La autoproducción familiar de alimentos sanos y diversos se abre como una ventana de nuevas posibilidades ante las limitaciones que impone el aislamiento obligatorio. Si bien la agricultura, históricamente, ha sido una actividad asociada a escenarios rurales, también puede ser desplegada en zonas urbanas y periurbanas. Sumergir las manos en la tierra y generar los propios alimentos que se consumen son hábitos que podrían conducir a cuestionar toda la matriz productiva, hoy puesta en jaque por un patógeno que los humanos ni siquiera son capaces de ver. En 2015, junto a Janine Shonwald, Francisco Pescio --ingeniero agrónomo, docente de la UBA y especialista en desarrollo rural-- escribió el libro Mi casa, mi huerta. Técnicas de agricultura urbana del INTA. Editado por Daniela Novelli, la publicación sigue las pautas de la divulgación científica y, en el escenario actual, se revaloriza de una manera específica.

Pescio es un verdadero experto del rubro que trabajó durante los últimos veinte años en el Programa Prohuerta, creado en 1993. El dato de color es que, desde 2016, Pancho coordina las huertas de la Quinta de Olivos.
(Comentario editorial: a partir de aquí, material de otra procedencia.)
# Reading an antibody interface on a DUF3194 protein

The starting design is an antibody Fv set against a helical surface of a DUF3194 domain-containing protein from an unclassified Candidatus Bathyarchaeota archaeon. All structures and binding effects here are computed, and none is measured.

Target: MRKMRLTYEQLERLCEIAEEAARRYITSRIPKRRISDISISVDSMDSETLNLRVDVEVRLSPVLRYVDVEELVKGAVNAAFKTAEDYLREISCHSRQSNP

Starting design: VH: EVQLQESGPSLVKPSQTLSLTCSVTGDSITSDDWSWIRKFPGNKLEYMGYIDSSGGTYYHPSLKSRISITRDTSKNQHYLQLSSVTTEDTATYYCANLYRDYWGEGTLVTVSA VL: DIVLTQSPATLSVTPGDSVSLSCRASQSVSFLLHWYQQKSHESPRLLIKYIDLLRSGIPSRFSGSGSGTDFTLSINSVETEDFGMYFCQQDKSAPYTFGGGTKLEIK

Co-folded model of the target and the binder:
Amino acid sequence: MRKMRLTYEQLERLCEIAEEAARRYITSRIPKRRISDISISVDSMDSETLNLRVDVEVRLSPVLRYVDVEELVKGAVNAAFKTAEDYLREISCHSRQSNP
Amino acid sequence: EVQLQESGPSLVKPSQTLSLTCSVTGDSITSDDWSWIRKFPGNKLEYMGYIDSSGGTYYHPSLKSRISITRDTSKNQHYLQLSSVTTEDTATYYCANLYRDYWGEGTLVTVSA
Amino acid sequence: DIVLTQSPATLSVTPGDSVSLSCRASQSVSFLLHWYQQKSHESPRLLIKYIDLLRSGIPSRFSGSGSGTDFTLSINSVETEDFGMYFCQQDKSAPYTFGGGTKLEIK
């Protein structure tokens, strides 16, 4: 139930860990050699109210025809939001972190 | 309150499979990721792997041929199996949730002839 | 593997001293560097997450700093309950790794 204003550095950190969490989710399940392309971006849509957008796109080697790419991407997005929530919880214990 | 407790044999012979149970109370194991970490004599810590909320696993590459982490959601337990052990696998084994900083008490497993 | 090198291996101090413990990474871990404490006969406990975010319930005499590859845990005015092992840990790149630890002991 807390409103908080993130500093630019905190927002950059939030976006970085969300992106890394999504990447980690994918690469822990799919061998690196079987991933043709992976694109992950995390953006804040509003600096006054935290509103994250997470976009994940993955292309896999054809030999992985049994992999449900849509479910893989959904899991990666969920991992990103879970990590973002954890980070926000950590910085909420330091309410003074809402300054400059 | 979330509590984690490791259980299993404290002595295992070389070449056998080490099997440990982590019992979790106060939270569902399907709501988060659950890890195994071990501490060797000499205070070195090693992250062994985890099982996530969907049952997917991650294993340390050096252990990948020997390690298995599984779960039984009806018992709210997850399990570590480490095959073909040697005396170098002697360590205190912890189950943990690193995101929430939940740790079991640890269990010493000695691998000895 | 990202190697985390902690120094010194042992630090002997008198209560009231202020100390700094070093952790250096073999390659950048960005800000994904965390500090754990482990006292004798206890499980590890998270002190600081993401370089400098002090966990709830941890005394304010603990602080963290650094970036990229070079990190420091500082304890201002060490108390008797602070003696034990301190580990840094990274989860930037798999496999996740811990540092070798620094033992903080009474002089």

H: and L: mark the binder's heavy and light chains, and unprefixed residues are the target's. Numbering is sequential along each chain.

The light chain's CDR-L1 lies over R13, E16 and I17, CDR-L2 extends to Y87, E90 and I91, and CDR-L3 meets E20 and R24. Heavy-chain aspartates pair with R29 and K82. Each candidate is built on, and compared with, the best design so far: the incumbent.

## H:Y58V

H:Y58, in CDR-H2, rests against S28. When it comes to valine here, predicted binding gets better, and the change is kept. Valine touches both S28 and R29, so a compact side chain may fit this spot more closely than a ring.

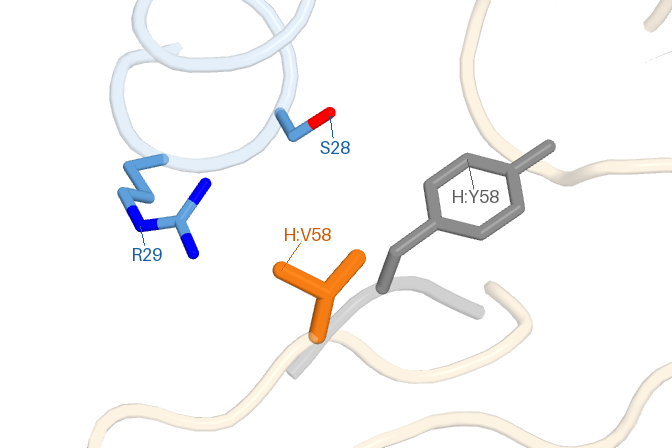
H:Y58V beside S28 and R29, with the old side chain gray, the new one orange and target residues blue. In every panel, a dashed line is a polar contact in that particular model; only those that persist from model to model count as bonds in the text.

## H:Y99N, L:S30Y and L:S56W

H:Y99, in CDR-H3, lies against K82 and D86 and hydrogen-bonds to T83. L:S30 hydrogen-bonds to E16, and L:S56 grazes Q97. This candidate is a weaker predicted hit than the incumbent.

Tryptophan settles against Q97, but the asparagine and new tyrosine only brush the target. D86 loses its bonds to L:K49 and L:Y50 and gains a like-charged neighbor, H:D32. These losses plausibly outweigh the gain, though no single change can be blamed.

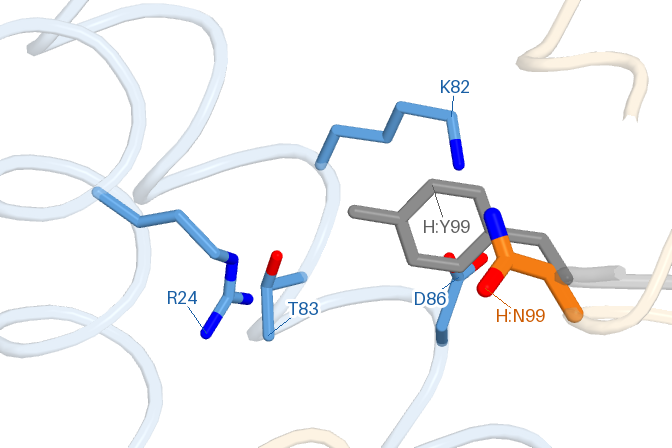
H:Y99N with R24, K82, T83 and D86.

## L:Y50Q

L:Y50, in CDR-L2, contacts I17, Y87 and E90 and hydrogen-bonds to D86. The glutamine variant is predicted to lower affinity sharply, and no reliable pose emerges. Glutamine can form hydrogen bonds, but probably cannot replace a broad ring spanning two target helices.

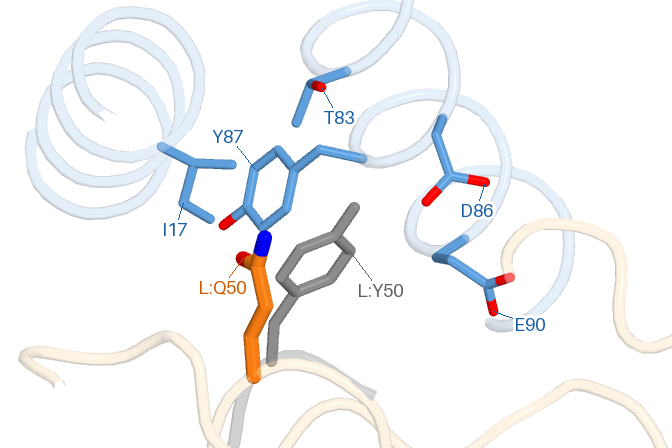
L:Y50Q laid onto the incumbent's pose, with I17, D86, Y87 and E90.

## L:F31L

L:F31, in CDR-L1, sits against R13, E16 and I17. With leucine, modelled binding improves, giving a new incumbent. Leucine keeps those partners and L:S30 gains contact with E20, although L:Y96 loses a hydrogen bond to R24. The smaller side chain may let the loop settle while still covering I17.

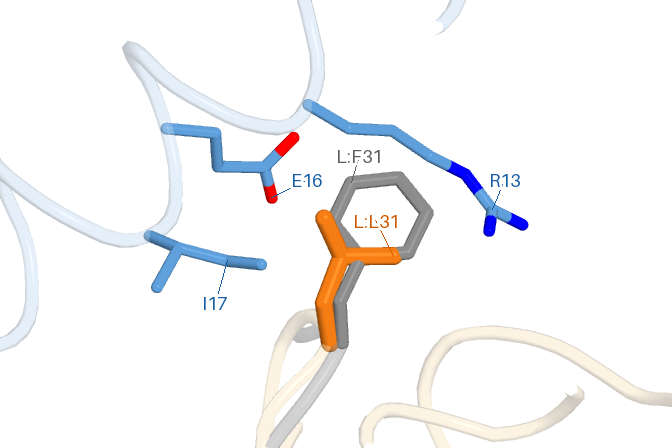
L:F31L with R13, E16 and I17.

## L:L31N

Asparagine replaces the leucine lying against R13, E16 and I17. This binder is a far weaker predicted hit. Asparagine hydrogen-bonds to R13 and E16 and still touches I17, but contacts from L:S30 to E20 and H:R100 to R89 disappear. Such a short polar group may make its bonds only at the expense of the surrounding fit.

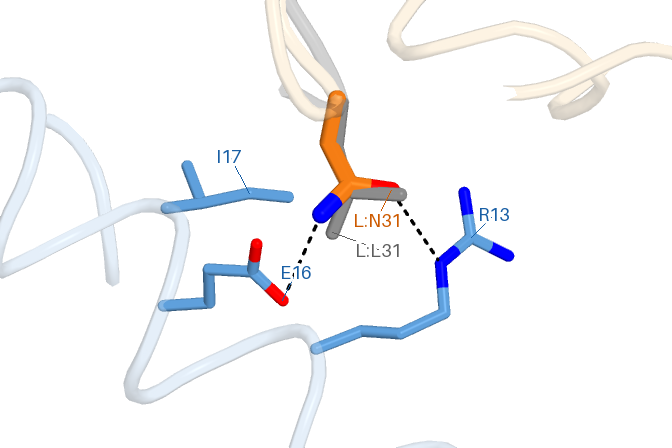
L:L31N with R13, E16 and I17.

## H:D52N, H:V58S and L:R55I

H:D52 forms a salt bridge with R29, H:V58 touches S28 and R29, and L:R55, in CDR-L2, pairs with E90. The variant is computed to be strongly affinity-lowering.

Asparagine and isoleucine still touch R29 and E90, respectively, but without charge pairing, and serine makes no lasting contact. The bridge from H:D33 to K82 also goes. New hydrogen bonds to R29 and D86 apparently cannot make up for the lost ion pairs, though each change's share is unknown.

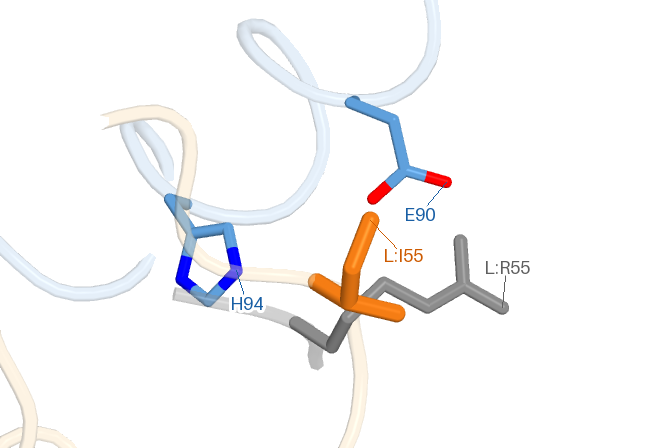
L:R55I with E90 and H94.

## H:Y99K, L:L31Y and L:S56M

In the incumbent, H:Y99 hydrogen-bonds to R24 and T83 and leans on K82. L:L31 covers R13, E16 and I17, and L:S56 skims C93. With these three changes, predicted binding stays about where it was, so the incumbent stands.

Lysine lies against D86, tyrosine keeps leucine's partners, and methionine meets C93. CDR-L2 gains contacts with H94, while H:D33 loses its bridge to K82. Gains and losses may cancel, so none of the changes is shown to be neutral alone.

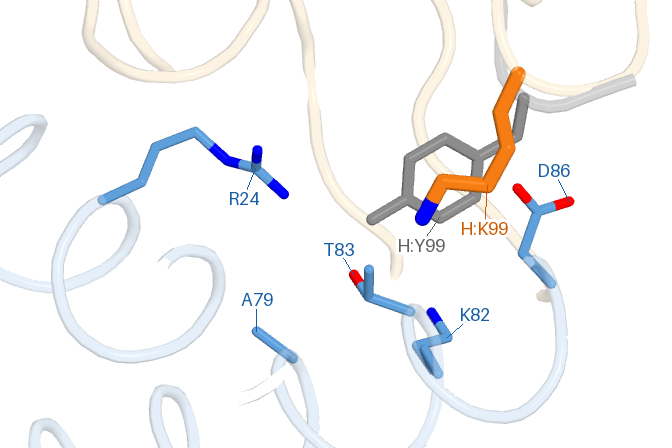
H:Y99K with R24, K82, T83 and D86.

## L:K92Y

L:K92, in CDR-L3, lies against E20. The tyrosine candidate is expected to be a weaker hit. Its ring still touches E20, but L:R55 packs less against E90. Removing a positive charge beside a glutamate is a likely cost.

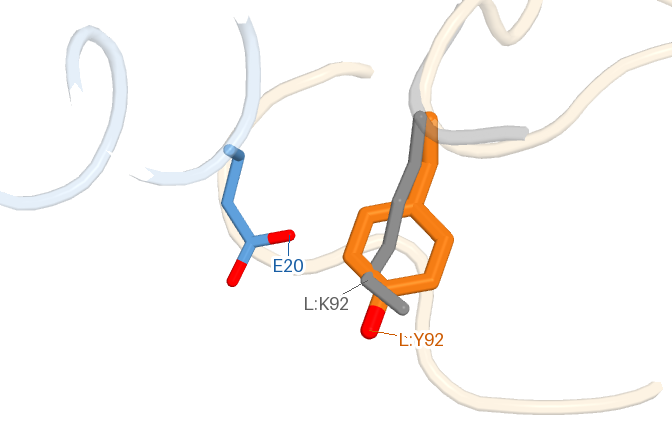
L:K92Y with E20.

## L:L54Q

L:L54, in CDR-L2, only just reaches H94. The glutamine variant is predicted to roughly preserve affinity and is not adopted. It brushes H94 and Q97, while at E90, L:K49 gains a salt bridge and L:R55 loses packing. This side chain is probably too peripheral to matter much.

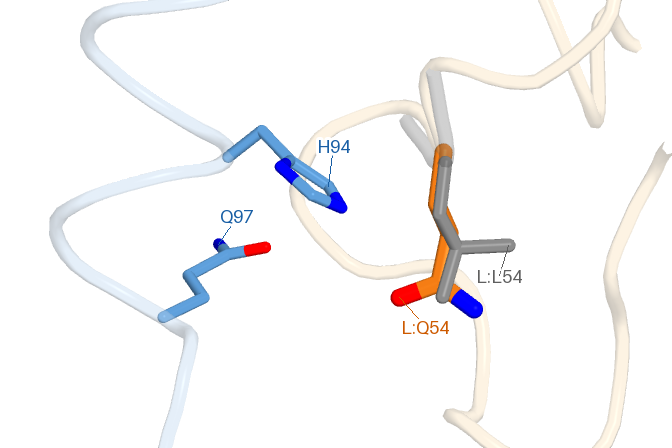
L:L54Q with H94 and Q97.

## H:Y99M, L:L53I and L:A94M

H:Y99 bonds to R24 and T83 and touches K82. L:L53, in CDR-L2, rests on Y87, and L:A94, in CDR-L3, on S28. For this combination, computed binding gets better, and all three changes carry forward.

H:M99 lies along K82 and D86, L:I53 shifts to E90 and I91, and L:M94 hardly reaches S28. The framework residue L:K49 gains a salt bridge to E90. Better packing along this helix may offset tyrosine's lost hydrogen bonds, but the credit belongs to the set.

Un módulo de producción de agricultura urbana que cultiva las verduras que consumen el presidente y su familia, y que además se distribuyen en comedores de la zona. En este diálogo describe de qué va la autogestión en las grandes ciudades y por qué, en el futuro, podría servir como aporte para la soberanía alimenticia.

--Hace unas décadas todo el mundo tenía huertas en el fondo de las casas. En la actualidad, el aislamiento contribuye a repensar en esta posibilidad…

--Sí, de hecho, si uno visita algunas provincias y se aleja un poquito de los centros urbanos, todavía sigue habiendo muchísimas. El requisito, sin embargo, es contar con un poco de fondo al menos. Con los procesos de urbanización se llenó todo de asfalto, proliferaron los edificios con departamentos pequeños y resulta más difícil tener una.

--¿Cómo hacer una huerta si hay asfalto y cemento por todos lados?

--Precisamente, la agricultura urbana se encarga de abordar los procesos agrícolas en aquellos sitios en los que hay mucha interacción con la ciudad. Es posible producir alimentos, realizar compostaje y cumplir con otros procedimientos productivos en lugares en los que, a priori, sería impensado. Implica adaptar tecnologías y discutir soluciones ingeniosas. Algunas estrategias son más costosas (huertas verticales), y otras más económicas y accesibles. En este último caso se suele sacar provecho de los recursos que andan dando vueltas por la calle.

--¿Por ejemplo?

--Los tachos plásticos de pintura que se tiran en los volquetes pueden funcionar como unos maceteros espectaculares. El problema adicional es que también hay que combatir los mitos que se generan alrededor. Hay sitios de internet que recomiendan a aquellas personas que recién se inician utilizar los maples de los huevos para hacer plantines. Es el efecto pernicioso de Pinterest, Facebook y de otras redes que muestran resultados pero cuando la gente quiere llevarlos a la práctica jamás funcionan. En cambio, si uno utilizara macetas pequeñas hechas con papel de diario podría tener más éxito al momento en que se propone trasplantarlos. Lo mismo pasa cuando queremos hacer una compostera casera; existe demasiado relato alrededor.

--¿En qué sentido?

--Al momento de hacer una huerta se requiere de tierra, recurso escaso en áreas urbanas. Las aboneras en una casa de ciudad sirven por dos razones: para disminuir la cantidad de residuos y para generar tierra fértil para agregarle a las macetas. El problema, contra lo que se podría estimar, es que compostar residuos orgánicos en recipientes pequeños (como un tupper) es mucho más difícil que hacerlo en tachos grandes. Se debe ser mucho más estricto en lo que se incorpora y lo que no. Dentro de los orgánicos existen tres grandes grupos: verdes o húmedos (gran parte de lo que se genera en la cocina familiar como las cáscaras de la fruta, restos de verduras); marrones o secos (hojas de árboles otoñales, restos de poda); mixtos o equilibrados (yerba, café, té). Hay que saber cómo combinarlos. Algunos municipios de Buenos Aires entregan las mezclas ya hechas.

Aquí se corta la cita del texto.